Ella ya se había quitado los zapatos y calcetines y llevaba ropa de algodón sencilla y pantalones, descalza y arrancando plántulas en el campo.
Los otros aldeanos, al ver esto, maldijeron en secreto a los hijos de estas familias ricas que buscaban problemas.
Afortunadamente, la anciana era razonable.
La Princesa Kangyi no se atrevió a desobedecer a la Emperatriz Viuda.
Con la ayuda de su niñera, se quitó los zapatos y calcetines, con los ojos rojos, se agachó, agarró un puñado de plántulas y con demasiada fuerza rompió accidentalmente dos o tres de ellas.
El corazón tierno de Ruo Xuan le dolió por un momento, y fulminó con la mirada a la Princesa Kangyi —Ten cuidado, apenas tenemos suficientes plántulas como es.

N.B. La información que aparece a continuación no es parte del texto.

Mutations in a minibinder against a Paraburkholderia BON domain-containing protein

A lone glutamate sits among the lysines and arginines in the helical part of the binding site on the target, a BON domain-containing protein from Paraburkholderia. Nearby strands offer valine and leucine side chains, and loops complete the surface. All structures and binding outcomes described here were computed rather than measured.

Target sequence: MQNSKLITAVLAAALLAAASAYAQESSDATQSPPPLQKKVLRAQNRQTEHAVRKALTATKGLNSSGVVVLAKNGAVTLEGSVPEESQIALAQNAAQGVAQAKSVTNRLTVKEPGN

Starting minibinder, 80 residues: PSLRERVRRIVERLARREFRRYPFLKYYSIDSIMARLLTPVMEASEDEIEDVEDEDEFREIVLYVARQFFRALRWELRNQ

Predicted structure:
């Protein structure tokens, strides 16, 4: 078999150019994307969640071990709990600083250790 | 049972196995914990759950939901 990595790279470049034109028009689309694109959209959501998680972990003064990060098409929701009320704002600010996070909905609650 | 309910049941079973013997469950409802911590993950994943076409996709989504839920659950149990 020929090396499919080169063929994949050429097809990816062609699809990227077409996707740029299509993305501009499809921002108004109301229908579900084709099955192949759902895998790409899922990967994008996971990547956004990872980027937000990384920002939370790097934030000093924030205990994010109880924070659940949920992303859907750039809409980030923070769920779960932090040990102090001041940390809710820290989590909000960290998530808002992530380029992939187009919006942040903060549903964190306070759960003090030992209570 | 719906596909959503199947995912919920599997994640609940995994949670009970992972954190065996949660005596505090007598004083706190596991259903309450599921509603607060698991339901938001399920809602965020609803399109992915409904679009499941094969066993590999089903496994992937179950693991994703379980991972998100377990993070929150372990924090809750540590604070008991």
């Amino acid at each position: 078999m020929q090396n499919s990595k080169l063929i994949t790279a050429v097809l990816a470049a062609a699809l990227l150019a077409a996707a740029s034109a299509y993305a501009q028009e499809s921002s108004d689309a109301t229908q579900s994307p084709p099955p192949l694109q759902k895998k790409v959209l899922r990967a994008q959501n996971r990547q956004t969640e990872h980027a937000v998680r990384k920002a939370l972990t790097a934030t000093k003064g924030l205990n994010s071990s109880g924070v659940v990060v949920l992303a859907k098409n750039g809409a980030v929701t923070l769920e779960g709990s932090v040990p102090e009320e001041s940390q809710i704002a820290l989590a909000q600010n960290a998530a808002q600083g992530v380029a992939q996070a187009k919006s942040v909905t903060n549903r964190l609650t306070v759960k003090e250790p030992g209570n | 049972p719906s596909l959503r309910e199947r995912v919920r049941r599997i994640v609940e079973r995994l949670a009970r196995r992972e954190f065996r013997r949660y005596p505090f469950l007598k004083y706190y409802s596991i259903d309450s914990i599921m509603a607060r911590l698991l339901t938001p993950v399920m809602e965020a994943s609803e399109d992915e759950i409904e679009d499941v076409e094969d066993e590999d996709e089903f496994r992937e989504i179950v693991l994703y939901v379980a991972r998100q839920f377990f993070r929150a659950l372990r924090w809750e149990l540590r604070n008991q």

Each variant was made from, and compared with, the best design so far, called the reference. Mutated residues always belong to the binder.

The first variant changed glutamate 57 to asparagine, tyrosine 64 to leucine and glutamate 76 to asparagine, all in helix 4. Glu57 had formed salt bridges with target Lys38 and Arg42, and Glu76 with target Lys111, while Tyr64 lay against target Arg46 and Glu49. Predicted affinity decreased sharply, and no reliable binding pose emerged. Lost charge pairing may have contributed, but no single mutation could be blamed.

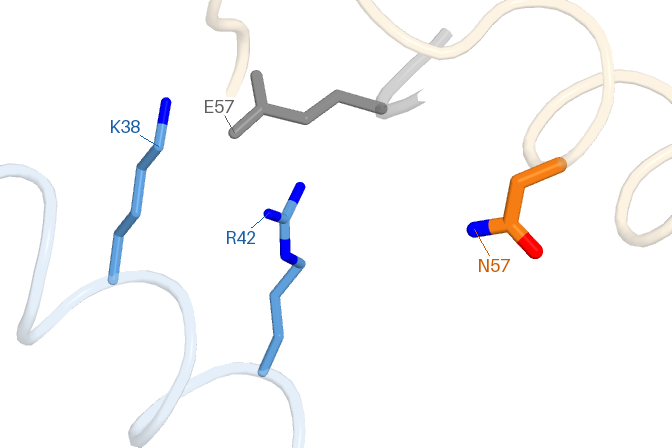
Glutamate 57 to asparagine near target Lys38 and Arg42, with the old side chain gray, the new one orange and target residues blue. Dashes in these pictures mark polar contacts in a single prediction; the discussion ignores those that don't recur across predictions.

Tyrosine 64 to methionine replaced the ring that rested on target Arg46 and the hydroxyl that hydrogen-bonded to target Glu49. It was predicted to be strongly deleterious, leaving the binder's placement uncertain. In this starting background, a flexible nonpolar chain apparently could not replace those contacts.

La Princesa Kangyi la miró de vuelta —Te estoy ayudando a arrancar plántulas, deberías agradecerme; ¡nunca se agradece una buena acción!
Ruo Xuan —No necesito tu ayuda.
Si vas a hacerlo así, entonces mejor no ayudes.
La matriarca Xuanyuan, al verla causar estragos en las plántulas, se enfureció de inmediato tanto que pudo echar fuego —¡Olvídalo, no tienes que arrancar más!
¡Vuelve!
¡Vuelve con tus padres, no puedo enseñarte!
La matriarca Xuanyuan decidió entonces y allí que enviaría a la Princesa Kangyi de vuelta a la capital a primera hora de la mañana siguiente.
¡Esto era demasiado preocupante!
La niñera, asustada, dijo apresuradamente —Mi señora, la joven señorita sabe que está equivocada, simplemente no controló bien su fuerza hace un momento.
Seguramente lo hará mejor arrancando las plántulas la próxima vez, ¡no romperá ni una sola!
—¿Verdad, joven señorita?
—La niñera empujó a la Princesa Kangyi, señalándole que admitiera rápidamente su error ante la Emperatriz Viuda y prometiera no volver a ofender.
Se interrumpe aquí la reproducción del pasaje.